There is only one pilot position in this aircraft. There is a bicycle-type seat to the right of the pilot. According to Wikipedia, this jump seat is for a third crew member who would serve as a navigator and “loader” for the pilot-operated machine guns. Would he have had access to the six guns in the nose? Further research is necessary to flesh out this detail.

Monogram did not put too much effort into this detail. Since it will only be seen from above, it should look okay on the finished model. Vallejo Air 71.010 Interior Green was used. Weathering has yet to be applied.

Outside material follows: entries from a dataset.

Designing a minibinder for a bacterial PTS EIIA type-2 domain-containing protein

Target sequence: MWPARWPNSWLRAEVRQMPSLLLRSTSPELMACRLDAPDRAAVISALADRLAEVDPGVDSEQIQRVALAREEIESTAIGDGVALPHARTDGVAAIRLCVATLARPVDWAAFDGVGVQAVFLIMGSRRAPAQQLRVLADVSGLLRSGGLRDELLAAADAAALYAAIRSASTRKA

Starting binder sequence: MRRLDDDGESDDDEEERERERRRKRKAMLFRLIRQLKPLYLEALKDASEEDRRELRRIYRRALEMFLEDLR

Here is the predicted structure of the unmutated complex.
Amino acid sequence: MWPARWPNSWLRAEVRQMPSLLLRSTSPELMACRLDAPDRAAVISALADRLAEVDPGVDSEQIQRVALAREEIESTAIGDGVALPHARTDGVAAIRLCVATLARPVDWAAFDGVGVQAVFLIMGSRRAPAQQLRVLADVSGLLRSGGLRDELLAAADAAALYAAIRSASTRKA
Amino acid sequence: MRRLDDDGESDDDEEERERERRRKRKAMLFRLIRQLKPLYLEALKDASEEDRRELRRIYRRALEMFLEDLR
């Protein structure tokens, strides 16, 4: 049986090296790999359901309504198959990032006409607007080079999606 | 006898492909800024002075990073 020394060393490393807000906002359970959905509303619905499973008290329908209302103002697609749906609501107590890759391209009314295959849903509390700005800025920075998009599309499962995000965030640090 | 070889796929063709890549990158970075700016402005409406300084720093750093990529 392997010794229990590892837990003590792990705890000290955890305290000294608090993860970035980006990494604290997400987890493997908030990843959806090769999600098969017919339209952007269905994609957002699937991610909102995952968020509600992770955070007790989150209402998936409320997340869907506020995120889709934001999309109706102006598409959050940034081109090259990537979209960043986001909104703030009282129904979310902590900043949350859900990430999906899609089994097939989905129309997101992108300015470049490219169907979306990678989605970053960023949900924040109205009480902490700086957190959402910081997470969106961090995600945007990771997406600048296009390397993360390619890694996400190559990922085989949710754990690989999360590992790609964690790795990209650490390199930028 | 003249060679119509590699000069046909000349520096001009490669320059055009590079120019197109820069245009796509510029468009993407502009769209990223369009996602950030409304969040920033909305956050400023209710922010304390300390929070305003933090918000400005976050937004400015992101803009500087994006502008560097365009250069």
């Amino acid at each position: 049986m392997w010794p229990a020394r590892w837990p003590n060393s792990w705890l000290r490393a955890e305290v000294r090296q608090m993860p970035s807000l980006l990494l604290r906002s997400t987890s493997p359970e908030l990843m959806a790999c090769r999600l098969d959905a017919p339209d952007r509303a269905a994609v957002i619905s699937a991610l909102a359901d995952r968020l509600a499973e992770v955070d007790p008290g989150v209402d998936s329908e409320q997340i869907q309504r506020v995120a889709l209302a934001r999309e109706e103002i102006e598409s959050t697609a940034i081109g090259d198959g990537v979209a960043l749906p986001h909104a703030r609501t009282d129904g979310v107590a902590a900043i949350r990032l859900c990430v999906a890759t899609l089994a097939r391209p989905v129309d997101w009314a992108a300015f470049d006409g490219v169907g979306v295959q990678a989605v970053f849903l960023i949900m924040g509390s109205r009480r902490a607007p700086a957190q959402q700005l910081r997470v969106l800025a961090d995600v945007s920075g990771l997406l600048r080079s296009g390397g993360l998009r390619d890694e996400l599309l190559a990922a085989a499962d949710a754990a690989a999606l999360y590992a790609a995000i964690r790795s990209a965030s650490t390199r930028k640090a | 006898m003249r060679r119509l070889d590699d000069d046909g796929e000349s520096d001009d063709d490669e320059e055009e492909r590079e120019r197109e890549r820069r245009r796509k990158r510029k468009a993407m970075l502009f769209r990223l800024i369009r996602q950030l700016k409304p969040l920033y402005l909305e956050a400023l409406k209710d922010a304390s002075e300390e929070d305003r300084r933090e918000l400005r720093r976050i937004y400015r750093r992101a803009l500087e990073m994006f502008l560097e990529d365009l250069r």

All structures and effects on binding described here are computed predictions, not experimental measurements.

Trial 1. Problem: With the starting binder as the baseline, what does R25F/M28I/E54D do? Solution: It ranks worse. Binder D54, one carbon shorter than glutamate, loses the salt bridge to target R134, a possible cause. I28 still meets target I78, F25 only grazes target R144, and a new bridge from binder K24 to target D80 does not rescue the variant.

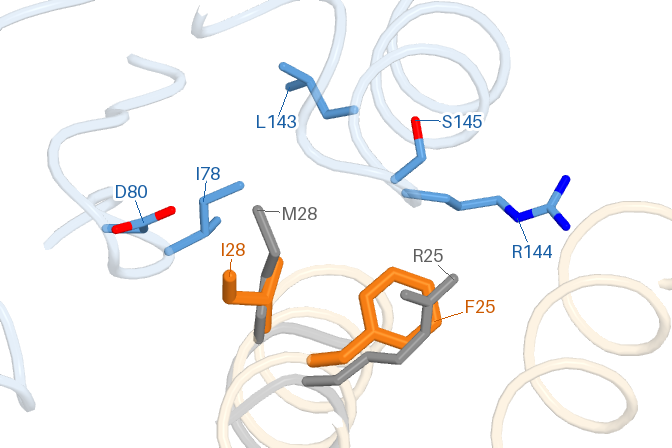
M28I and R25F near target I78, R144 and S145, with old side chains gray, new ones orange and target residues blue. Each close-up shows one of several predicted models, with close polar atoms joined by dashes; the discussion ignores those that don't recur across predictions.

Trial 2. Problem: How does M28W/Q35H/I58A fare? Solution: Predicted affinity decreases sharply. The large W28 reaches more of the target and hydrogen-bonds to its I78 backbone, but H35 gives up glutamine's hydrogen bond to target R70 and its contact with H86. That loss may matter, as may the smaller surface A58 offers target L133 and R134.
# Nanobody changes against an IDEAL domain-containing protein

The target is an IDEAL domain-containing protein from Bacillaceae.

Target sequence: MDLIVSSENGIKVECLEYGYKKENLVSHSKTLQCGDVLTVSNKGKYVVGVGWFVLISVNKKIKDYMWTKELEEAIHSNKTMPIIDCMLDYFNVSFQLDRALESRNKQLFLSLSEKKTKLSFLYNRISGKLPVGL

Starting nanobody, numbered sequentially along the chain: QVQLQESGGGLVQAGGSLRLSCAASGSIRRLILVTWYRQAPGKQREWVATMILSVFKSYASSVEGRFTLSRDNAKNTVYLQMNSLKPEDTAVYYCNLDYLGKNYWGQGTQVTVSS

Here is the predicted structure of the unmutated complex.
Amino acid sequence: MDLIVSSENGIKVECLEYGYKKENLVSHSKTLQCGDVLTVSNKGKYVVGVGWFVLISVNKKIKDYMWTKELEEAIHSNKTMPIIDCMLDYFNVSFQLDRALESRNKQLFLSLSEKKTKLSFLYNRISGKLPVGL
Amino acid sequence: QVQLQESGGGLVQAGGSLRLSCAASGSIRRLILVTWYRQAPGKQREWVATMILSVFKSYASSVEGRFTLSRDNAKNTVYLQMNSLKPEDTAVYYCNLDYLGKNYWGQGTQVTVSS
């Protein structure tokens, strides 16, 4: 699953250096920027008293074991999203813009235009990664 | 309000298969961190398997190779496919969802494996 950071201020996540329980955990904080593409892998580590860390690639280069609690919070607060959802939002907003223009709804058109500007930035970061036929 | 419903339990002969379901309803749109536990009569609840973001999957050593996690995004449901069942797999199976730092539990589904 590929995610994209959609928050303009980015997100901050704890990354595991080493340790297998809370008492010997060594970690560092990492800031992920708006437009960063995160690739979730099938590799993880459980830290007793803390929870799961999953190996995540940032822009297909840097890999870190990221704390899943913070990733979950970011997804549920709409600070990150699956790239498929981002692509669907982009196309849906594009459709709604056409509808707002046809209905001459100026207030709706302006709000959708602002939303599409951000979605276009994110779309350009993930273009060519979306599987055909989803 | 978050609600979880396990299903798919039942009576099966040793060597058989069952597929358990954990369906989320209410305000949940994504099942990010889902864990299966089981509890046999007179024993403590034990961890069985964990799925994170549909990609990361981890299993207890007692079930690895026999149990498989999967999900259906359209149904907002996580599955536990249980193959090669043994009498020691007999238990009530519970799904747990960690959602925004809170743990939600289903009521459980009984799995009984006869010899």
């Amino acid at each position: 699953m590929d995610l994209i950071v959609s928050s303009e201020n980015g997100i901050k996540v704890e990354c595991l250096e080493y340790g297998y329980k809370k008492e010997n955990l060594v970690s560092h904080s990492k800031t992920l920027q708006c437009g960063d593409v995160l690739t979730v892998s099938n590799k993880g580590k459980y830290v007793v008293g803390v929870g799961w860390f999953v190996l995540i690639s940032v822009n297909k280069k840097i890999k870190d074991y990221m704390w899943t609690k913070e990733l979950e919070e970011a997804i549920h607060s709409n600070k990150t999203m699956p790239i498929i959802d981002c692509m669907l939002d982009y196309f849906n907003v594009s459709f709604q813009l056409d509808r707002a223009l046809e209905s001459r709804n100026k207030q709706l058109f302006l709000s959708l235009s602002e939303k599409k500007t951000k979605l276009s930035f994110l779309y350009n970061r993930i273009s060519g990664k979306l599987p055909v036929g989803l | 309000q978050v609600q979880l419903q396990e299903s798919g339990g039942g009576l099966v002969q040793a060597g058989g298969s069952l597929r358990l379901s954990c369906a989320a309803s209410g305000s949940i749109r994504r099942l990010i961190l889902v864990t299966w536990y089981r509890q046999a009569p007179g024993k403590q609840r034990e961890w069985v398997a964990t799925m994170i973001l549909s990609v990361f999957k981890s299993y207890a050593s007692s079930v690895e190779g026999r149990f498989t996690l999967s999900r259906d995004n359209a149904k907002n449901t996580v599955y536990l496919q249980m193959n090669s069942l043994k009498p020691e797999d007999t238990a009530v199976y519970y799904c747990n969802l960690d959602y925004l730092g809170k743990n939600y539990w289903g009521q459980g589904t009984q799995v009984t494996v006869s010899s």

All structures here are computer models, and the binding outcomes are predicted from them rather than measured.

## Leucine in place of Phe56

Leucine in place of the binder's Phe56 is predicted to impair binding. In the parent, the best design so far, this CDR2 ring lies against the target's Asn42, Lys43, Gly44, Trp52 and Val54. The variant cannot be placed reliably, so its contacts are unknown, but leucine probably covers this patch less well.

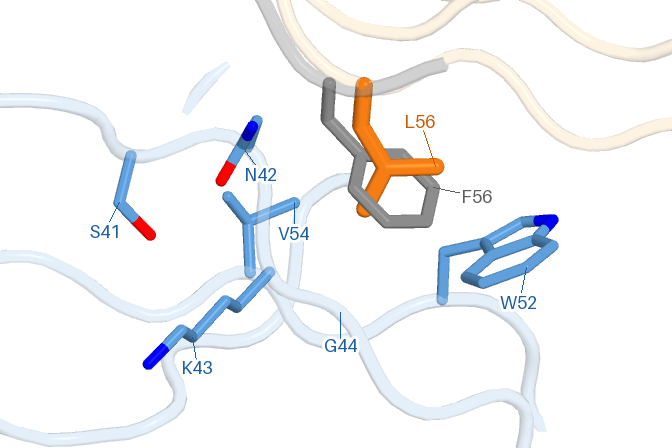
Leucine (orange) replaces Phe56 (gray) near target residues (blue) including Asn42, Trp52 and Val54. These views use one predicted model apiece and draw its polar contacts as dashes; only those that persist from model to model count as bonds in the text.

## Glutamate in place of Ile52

There are some rather large sink marks on the interior cowl rim that required some putty. (C) Matt Dyer

A-26B Invader – Part 1 – The Kit 

The kit is presented in light grey plastic with some nice details, and – yes – raised panel lines. I cut the 20+ year old plastic bag and examined the parts.  Everything looked good, and a nice clear plastic sprue was protected in a sepeerate bag. So I washed the sprues in warm water and Dawn.  I do that with all kits, and it may be a waste of time.  I have also had fewer issues with paint lifting when masking tape is removed.

Notice the aftermarket stuff.  Ultimately, I did not use the Scale Aircraft Conversions landing gear or the Quickboost engines.  But, I had been looking forward to building this one for years, so I would pick things up when I found them.  I regard Eduard masks as necessities for WWII aircraft models.  They are just a huge time-saver, and, frankly, they are probably better than anything I would be cutting by hand in most instances.